The Persistence of Tribalism

I think I need to go back and reread Benjamin Barber’s Jihad vs. McWorld.

The cover of that paperback illustrated the conflict Barber was addressing: a woman in a full burka drinking a diet Pepsi. That one picture showed the conflict between globalization and tribalism.

Barber was exploring the conflict between consumer capitalism in a constantly shrinking, interconnected modern world and deeply-rooted “tribes”–cultures resistant to and threatened by modernization.

In the wake of the recent terrorist attacks in Istanbul and Brussels, it’s easy enough to point our fingers at the jihadists who believe they are defending their tribal cultures against encroaching global norms. These extremists pose a real challenge to civilization, and the best way to meet and defeat that challenge is by no means clear–not just because of the danger and mayhem they pose, but because there are troubling signs that many of our more “civilized” citizens are responding in kind.

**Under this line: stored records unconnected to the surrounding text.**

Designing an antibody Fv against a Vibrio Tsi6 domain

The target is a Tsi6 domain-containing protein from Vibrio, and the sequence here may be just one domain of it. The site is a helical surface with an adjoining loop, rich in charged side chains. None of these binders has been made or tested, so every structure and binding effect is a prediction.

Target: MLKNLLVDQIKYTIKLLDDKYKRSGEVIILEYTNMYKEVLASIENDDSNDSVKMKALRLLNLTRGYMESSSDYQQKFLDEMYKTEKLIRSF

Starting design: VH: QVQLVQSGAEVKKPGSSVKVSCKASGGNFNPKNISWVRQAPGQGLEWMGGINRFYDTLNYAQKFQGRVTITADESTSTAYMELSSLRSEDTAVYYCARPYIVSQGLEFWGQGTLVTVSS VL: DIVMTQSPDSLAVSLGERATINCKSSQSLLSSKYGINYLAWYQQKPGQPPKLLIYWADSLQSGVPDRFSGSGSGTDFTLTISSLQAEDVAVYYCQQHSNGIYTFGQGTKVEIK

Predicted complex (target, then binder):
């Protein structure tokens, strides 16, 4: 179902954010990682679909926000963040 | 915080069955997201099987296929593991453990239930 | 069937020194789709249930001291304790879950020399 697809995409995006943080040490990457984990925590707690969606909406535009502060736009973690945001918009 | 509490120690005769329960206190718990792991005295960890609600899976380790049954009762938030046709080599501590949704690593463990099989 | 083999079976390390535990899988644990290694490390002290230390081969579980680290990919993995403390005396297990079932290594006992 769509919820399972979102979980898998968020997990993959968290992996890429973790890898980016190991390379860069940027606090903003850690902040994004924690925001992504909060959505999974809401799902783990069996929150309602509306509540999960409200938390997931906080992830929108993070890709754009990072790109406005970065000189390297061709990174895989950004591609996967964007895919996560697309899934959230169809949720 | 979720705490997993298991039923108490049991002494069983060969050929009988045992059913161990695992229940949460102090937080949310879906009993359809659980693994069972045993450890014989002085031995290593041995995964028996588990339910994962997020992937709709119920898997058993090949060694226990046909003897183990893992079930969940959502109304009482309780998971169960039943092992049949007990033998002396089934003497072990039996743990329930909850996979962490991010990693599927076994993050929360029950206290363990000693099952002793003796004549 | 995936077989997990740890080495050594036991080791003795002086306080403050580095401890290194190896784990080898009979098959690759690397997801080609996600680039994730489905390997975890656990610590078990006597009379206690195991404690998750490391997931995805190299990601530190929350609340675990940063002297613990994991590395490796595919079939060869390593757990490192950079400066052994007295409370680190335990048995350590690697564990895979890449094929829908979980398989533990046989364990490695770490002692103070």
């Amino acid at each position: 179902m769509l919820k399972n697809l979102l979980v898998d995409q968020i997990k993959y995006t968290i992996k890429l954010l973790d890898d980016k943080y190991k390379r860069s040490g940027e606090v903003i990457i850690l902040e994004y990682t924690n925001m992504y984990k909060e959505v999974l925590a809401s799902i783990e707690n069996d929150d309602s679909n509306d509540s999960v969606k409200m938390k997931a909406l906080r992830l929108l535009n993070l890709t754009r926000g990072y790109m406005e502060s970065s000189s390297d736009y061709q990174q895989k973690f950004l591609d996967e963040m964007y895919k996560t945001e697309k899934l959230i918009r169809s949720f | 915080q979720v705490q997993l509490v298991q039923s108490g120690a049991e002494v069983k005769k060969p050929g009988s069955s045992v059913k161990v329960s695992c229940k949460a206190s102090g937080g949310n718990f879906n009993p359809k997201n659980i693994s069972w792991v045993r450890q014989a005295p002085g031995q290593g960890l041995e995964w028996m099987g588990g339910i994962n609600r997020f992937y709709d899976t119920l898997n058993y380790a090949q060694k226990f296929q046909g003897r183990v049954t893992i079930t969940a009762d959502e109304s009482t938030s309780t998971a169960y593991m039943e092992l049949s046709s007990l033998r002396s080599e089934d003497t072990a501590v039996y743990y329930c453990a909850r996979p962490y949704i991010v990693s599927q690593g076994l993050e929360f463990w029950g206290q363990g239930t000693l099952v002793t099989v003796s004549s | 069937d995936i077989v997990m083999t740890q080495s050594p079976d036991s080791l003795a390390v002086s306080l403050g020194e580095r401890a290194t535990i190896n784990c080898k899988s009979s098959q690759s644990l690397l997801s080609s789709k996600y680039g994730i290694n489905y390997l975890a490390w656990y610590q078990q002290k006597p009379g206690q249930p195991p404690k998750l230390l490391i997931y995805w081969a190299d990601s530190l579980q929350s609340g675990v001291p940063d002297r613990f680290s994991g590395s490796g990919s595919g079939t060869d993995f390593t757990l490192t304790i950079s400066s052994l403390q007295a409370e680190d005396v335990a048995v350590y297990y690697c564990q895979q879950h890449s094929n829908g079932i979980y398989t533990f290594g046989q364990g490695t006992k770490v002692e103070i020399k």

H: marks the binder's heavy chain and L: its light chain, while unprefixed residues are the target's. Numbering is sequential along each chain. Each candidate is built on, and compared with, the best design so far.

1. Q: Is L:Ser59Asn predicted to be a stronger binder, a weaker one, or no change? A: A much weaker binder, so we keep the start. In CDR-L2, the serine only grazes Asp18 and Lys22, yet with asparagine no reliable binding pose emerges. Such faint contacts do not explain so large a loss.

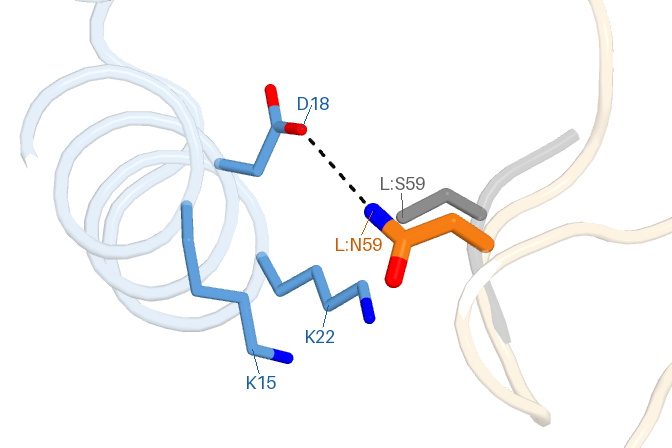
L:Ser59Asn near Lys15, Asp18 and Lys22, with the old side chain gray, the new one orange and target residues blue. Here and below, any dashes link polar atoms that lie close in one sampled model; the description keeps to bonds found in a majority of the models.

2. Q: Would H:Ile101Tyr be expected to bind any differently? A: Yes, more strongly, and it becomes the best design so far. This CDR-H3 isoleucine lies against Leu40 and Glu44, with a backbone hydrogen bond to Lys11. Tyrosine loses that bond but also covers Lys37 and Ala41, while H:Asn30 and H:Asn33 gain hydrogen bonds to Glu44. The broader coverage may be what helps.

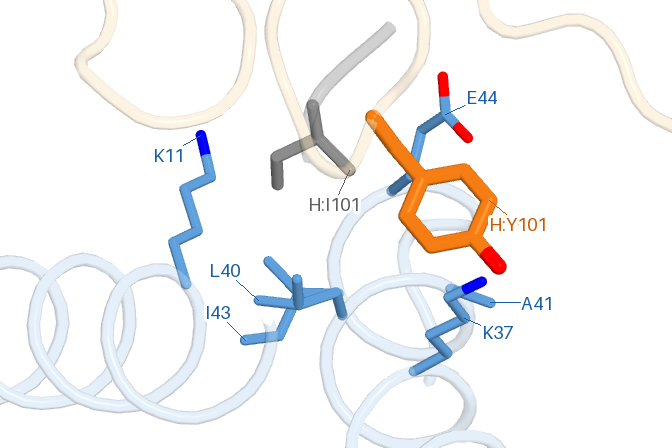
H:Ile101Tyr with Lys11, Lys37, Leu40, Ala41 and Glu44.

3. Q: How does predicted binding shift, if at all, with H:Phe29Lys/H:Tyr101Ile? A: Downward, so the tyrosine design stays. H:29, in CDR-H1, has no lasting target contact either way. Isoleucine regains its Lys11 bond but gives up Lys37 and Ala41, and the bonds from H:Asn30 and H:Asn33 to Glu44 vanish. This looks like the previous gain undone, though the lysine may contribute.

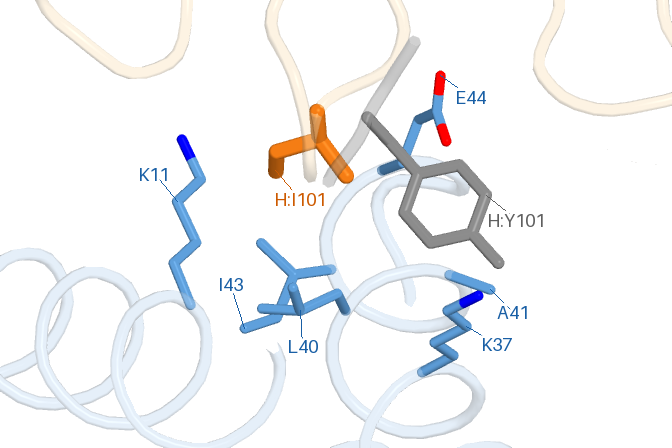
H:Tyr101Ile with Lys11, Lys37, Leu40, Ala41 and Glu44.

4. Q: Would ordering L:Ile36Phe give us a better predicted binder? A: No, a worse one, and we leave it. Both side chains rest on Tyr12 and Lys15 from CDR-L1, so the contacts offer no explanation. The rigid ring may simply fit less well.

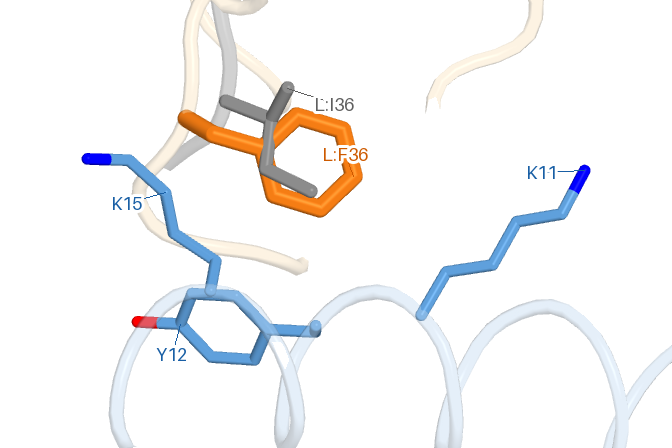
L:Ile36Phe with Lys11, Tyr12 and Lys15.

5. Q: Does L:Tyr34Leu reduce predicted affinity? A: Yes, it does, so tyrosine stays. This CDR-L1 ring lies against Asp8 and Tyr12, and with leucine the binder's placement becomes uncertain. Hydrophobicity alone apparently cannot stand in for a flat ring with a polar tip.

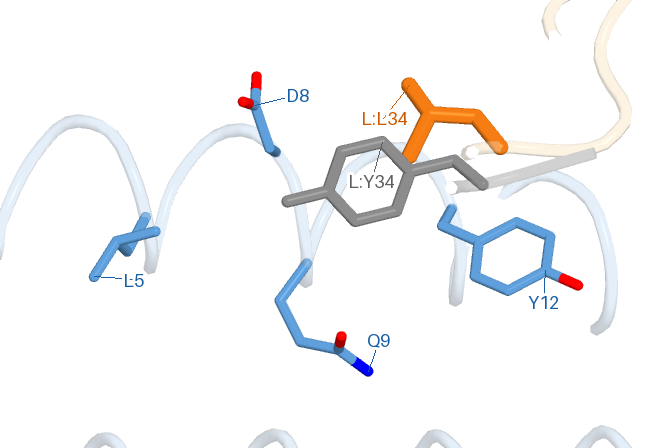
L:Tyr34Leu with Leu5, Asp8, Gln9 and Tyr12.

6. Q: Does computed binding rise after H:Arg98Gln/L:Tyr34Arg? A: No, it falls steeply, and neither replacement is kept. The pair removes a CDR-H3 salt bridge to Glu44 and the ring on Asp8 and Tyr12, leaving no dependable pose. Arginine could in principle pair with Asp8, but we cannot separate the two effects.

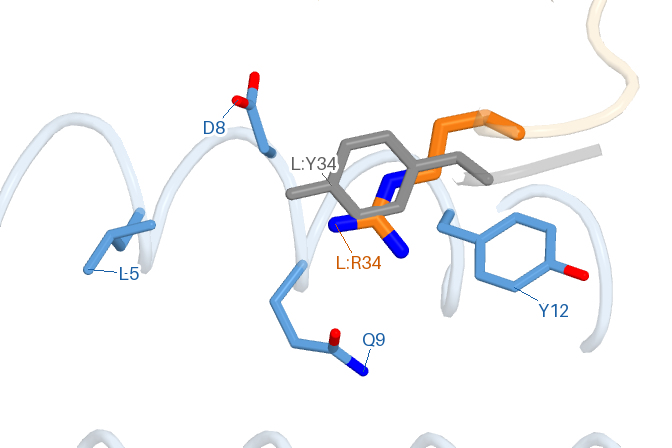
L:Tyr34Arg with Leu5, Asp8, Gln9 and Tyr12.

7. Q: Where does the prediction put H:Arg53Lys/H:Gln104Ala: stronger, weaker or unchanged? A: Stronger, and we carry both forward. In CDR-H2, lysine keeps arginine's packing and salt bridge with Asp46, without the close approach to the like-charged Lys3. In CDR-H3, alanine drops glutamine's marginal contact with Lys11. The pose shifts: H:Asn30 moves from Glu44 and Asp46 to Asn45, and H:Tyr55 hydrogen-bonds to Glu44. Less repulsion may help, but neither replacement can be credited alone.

Whatever else accounts for the electoral successes of Donald Trump, a major element has been his blatant appeal to white American tribalism–his willingness to “go there,” to draw stark lines between (a culturally and racially-defined) “us” and “them.” Proposals from Trump and Cruz to “patrol” Muslim communities, to build a wall between the United States and Mexico, the scornful rejection of civility and inclusiveness as “political correctness” all serve to remind us that Middle East jihadis aren’t the only groups responding viscerally to what they see as assaults on their worldviews.

Communication and transportation technologies, scientific and medical discoveries, the growth, productivity and interrelationship of the global economy–all of these advances hold enormous promise, if we can enlarge our concept of our tribes to include the other humans with whom we share the planet.

But right now, the signs are anything but auspicious.